Please restate word for word the lines of the entries below from the one with "Binder helix 1" to the one with "K11W + E31K", inclusive, and leave out every picture.

Data records
######
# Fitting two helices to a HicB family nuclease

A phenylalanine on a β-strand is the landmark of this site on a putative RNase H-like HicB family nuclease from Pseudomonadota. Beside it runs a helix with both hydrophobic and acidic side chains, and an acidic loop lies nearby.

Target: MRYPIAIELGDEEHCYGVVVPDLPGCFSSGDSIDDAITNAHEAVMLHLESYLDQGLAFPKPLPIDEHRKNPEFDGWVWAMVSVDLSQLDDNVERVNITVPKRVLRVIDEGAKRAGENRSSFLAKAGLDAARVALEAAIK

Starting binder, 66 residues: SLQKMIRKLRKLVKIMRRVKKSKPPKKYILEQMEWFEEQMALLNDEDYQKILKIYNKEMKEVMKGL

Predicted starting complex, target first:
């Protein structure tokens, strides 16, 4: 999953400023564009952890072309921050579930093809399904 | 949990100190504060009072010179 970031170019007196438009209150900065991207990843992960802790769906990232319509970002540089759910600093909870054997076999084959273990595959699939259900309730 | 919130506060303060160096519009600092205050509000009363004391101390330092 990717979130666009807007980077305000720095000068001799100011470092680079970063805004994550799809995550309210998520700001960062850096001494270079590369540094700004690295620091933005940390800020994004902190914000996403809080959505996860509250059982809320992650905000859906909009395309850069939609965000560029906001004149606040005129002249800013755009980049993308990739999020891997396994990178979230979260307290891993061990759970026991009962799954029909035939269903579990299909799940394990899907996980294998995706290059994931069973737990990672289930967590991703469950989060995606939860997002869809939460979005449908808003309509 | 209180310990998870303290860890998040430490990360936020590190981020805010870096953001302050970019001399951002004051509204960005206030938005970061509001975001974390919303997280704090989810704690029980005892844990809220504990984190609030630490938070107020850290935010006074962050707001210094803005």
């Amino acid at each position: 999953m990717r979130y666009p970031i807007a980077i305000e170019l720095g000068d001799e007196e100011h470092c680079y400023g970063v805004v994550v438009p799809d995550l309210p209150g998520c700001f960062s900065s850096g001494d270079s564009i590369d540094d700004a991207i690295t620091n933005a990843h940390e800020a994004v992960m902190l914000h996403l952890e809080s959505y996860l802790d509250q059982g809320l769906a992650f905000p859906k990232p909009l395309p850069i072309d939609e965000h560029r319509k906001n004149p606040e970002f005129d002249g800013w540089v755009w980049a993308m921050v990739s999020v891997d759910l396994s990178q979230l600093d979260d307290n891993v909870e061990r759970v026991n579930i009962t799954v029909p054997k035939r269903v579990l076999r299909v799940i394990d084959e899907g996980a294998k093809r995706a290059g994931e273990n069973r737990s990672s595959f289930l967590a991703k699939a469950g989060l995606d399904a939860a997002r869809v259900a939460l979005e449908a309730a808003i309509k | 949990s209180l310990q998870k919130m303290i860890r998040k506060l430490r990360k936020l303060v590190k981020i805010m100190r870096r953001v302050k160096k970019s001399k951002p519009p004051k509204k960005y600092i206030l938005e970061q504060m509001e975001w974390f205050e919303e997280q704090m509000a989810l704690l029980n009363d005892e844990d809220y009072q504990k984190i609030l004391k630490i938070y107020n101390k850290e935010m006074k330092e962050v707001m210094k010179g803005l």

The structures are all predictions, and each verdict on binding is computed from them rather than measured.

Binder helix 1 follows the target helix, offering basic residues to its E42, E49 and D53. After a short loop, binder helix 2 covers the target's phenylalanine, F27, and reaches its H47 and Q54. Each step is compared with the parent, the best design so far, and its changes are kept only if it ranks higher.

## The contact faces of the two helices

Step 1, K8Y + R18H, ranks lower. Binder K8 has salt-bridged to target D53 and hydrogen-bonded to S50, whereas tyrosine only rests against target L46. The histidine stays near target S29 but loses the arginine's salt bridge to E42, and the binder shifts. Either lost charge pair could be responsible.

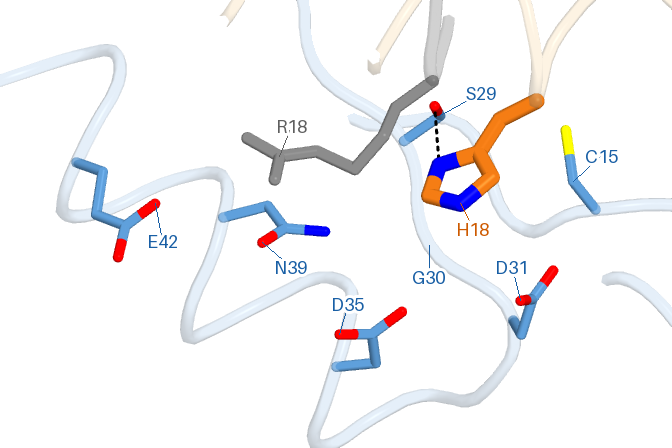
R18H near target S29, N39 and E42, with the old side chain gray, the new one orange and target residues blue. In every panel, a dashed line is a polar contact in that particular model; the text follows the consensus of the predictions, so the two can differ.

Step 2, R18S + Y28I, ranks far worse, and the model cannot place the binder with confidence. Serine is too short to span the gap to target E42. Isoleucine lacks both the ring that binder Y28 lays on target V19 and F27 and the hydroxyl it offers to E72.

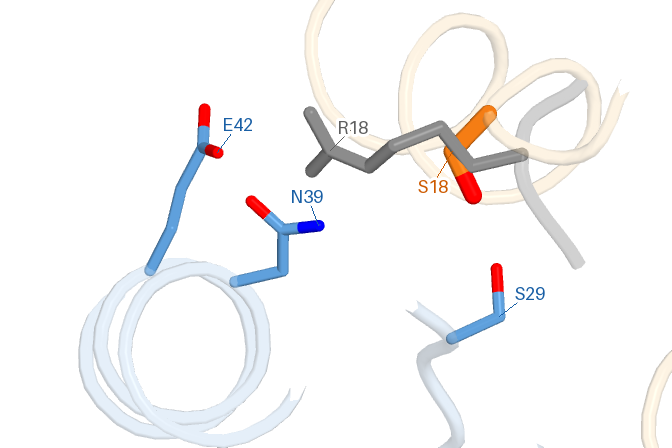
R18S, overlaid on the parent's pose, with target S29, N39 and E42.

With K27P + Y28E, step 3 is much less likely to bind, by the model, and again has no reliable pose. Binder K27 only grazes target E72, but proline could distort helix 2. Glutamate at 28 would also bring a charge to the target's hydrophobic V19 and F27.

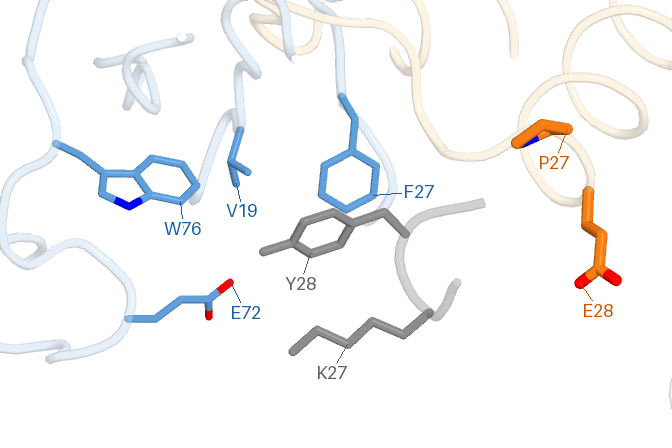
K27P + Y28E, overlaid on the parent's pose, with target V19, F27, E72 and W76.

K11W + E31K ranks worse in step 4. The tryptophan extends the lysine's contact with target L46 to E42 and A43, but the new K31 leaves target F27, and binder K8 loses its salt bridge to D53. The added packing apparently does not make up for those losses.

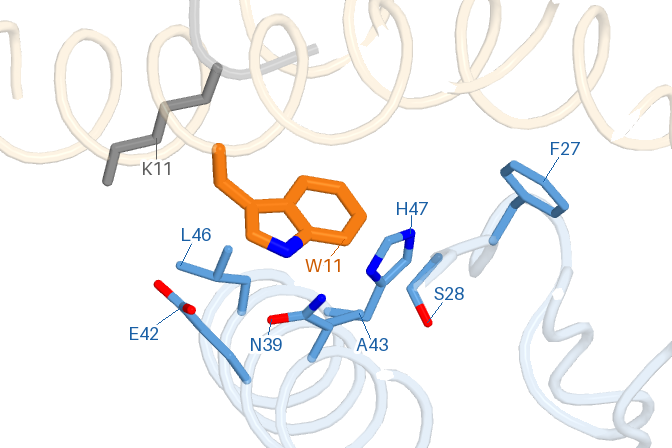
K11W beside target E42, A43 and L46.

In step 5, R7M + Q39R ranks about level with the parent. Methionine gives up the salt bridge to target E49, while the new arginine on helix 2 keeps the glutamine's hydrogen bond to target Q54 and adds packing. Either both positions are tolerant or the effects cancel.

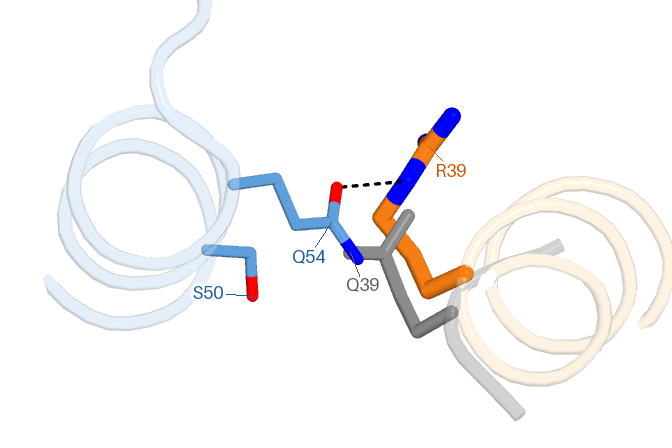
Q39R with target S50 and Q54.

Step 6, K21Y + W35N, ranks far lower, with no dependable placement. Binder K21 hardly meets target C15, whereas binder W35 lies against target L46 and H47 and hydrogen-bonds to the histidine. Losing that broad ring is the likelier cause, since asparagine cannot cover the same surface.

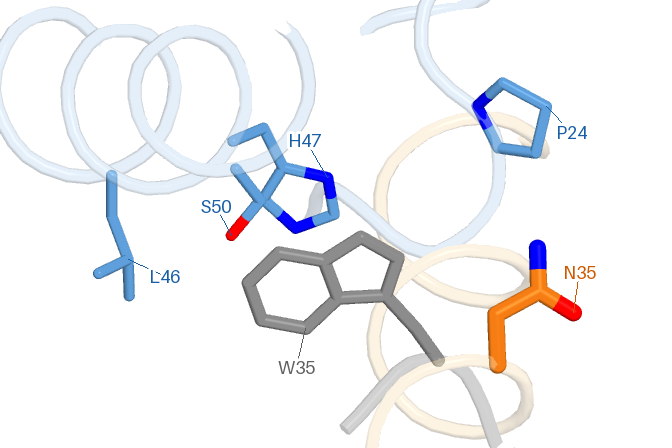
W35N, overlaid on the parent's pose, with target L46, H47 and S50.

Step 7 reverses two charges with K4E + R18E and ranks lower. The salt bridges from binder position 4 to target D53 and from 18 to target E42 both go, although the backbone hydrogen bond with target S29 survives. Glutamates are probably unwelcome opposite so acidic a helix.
######
• _ANSWER SPACE_:
Binder helix 1 follows the target helix, offering basic residues to its E42, E49 and D53. After a short loop, binder helix 2 covers the target's phenylalanine, F27, and reaches its H47 and Q54. Each step is compared with the parent, the best design so far, and its changes are kept only if it ranks higher.

## The contact faces of the two helices

Step 1, K8Y + R18H, ranks lower. Binder K8 has salt-bridged to target D53 and hydrogen-bonded to S50, whereas tyrosine only rests against target L46. The histidine stays near target S29 but loses the arginine's salt bridge to E42, and the binder shifts. Either lost charge pair could be responsible.

R18H near target S29, N39 and E42, with the old side chain gray, the new one orange and target residues blue. In every panel, a dashed line is a polar contact in that particular model; the text follows the consensus of the predictions, so the two can differ.

Step 2, R18S + Y28I, ranks far worse, and the model cannot place the binder with confidence. Serine is too short to span the gap to target E42. Isoleucine lacks both the ring that binder Y28 lays on target V19 and F27 and the hydroxyl it offers to E72.

R18S, overlaid on the parent's pose, with target S29, N39 and E42.

With K27P + Y28E, step 3 is much less likely to bind, by the model, and again has no reliable pose. Binder K27 only grazes target E72, but proline could distort helix 2. Glutamate at 28 would also bring a charge to the target's hydrophobic V19 and F27.

K27P + Y28E, overlaid on the parent's pose, with target V19, F27, E72 and W76.

K11W + E31K ranks worse in step 4. The tryptophan extends the lysine's contact with target L46 to E42 and A43, but the new K31 leaves target F27, and binder K8 loses its salt bridge to D53. The added packing apparently does not make up for those losses.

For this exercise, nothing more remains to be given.